The orientation of the actin cytoskeleton was analyzed with a Fourier transformation-based method. An optical section of the actin cytoskeleton beneath the nucleus was first extracted from z-stack images and cropped to 128 × 128 pixels (13.9 μm2). The 2D Fourier spectrum for the cropped image was calculated. After removing the direct current offset, a histogram in polar coordinates was generated from the Fourier spectrum data, which was approximated by an ellipse. The orthogonal direction of the major axis of this ellipse was defined as the orientation direction of actin filaments. The angular difference between this and the major axis of microgrooves on collagen hydrogels was defined as the orientation angle of the actin cytoskeleton relative to the microgrooves. The 2D Fourier spectrum was calculated with MATLAB (MathWorks) software, and other image analyses were performed using a macro in ImageJ software.
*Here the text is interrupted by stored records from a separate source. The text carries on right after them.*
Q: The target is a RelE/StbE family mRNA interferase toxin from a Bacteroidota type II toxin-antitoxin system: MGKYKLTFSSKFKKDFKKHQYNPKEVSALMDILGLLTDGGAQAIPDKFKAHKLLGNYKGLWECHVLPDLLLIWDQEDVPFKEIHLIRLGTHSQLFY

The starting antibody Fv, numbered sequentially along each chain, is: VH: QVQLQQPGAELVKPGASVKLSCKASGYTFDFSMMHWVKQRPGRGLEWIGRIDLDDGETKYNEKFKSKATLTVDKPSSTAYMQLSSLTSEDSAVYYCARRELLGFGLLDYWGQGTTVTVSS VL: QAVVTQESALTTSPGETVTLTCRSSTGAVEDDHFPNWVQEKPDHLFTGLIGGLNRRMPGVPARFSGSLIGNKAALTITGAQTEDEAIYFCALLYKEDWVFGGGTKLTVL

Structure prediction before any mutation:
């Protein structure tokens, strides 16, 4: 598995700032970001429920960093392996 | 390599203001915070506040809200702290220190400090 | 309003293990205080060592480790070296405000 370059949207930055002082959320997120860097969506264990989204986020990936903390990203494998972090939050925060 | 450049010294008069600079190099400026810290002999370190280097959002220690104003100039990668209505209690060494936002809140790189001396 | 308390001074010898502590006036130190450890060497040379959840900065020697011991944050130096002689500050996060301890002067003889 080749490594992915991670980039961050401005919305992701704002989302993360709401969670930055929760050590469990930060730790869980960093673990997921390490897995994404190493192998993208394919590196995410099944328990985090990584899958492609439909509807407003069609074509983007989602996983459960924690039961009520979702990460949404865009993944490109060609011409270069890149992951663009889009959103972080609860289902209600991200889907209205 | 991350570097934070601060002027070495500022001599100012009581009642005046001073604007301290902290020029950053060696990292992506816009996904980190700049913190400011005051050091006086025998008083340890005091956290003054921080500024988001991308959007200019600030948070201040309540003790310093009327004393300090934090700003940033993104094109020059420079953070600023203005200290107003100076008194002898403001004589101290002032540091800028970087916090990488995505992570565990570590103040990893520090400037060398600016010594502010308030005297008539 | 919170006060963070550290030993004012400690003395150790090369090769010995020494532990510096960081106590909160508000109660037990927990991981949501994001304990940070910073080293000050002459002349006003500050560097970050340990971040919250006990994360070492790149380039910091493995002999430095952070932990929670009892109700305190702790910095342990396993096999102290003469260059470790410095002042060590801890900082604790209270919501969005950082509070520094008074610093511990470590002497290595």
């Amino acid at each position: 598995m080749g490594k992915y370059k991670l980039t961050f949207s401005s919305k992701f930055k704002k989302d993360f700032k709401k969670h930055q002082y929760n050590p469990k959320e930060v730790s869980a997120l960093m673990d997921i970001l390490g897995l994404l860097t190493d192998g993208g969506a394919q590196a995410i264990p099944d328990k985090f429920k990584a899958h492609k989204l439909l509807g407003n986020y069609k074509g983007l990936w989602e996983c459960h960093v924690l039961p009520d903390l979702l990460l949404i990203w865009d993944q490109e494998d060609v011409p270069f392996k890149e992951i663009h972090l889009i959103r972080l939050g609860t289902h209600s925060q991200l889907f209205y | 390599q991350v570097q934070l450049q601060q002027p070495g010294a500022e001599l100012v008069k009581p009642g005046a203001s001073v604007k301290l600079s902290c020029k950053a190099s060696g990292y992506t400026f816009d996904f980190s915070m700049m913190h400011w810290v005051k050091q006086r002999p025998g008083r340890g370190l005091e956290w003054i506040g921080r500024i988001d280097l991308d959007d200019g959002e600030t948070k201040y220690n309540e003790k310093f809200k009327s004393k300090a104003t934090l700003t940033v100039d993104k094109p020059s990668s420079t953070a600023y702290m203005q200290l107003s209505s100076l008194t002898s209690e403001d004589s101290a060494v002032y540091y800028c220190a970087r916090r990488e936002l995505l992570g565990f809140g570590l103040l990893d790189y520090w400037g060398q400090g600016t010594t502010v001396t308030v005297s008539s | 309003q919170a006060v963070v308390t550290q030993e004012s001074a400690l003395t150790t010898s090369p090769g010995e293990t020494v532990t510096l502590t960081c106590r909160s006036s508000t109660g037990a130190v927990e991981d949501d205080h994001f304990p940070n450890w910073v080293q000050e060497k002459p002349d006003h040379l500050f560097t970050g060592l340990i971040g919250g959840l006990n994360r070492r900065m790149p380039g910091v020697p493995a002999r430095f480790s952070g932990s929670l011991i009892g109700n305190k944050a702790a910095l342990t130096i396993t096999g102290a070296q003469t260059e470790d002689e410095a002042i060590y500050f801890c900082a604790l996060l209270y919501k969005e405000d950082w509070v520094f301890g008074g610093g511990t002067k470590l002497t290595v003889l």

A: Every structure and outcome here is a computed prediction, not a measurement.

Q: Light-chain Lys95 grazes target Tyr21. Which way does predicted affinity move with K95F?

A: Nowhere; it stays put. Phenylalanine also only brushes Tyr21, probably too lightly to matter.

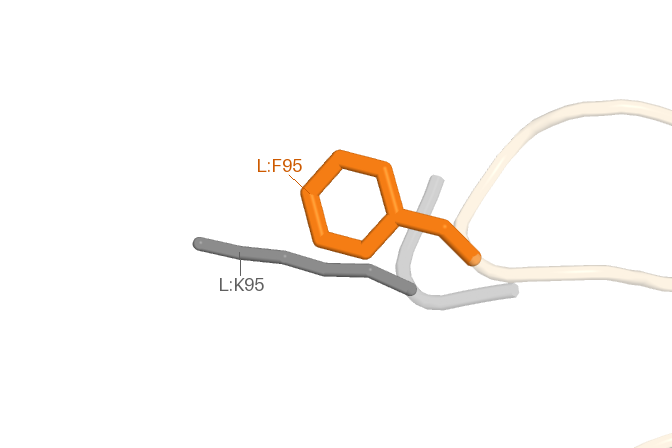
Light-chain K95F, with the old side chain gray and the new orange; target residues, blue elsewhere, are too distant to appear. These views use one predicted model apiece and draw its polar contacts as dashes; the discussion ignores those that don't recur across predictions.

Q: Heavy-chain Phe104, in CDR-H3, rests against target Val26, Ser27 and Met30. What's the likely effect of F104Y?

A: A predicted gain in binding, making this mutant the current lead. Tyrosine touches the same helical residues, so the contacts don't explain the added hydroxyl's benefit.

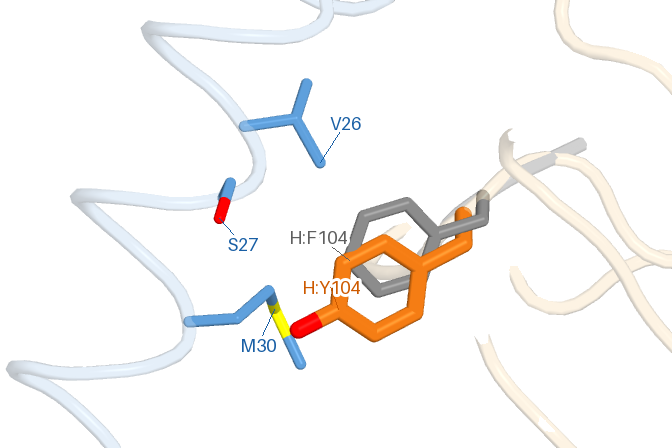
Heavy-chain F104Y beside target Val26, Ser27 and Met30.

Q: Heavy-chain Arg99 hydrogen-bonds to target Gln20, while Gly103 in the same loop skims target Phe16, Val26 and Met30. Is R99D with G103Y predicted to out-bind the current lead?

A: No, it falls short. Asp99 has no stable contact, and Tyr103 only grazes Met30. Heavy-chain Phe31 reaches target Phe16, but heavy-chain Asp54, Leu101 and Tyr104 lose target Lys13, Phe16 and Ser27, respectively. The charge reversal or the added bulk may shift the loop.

Statistics and reproducibility
Data were analyzed with Welch’s t test and one-way analysis of variance followed by a post-hoc Tukey’s honestly significant difference test using OriginPro2018J software (OriginLab). The analyzed datasets of cell responses are summarized in Table S2 (Supporting Information). All experiments were performed at least three times.
Conflict of Interest
T.G.O., K.O., A.K., and M.T. are co-inventors on a filed patent application related to this work.
Acknowledgements
The authors thank Ms. Ryoko Mezaki (QST), Ms. Noriko Uchida (QST), and Ms. Bin Jeremiah Duenas Barba (Philippine Nuclear Research Institute) for technical assistance. T.G.O. was supported by Japan Society for the Promotion of Science KAKENHI grants (nos. JP26790070 and JP18K18390). K.O. was supported by a PRESTO grant (no. JPMJPR17P3) from JST. H.M. was supported by an AMED PRIME grant (no. JP18gm5810012). We would like to thank Editage for English language editing.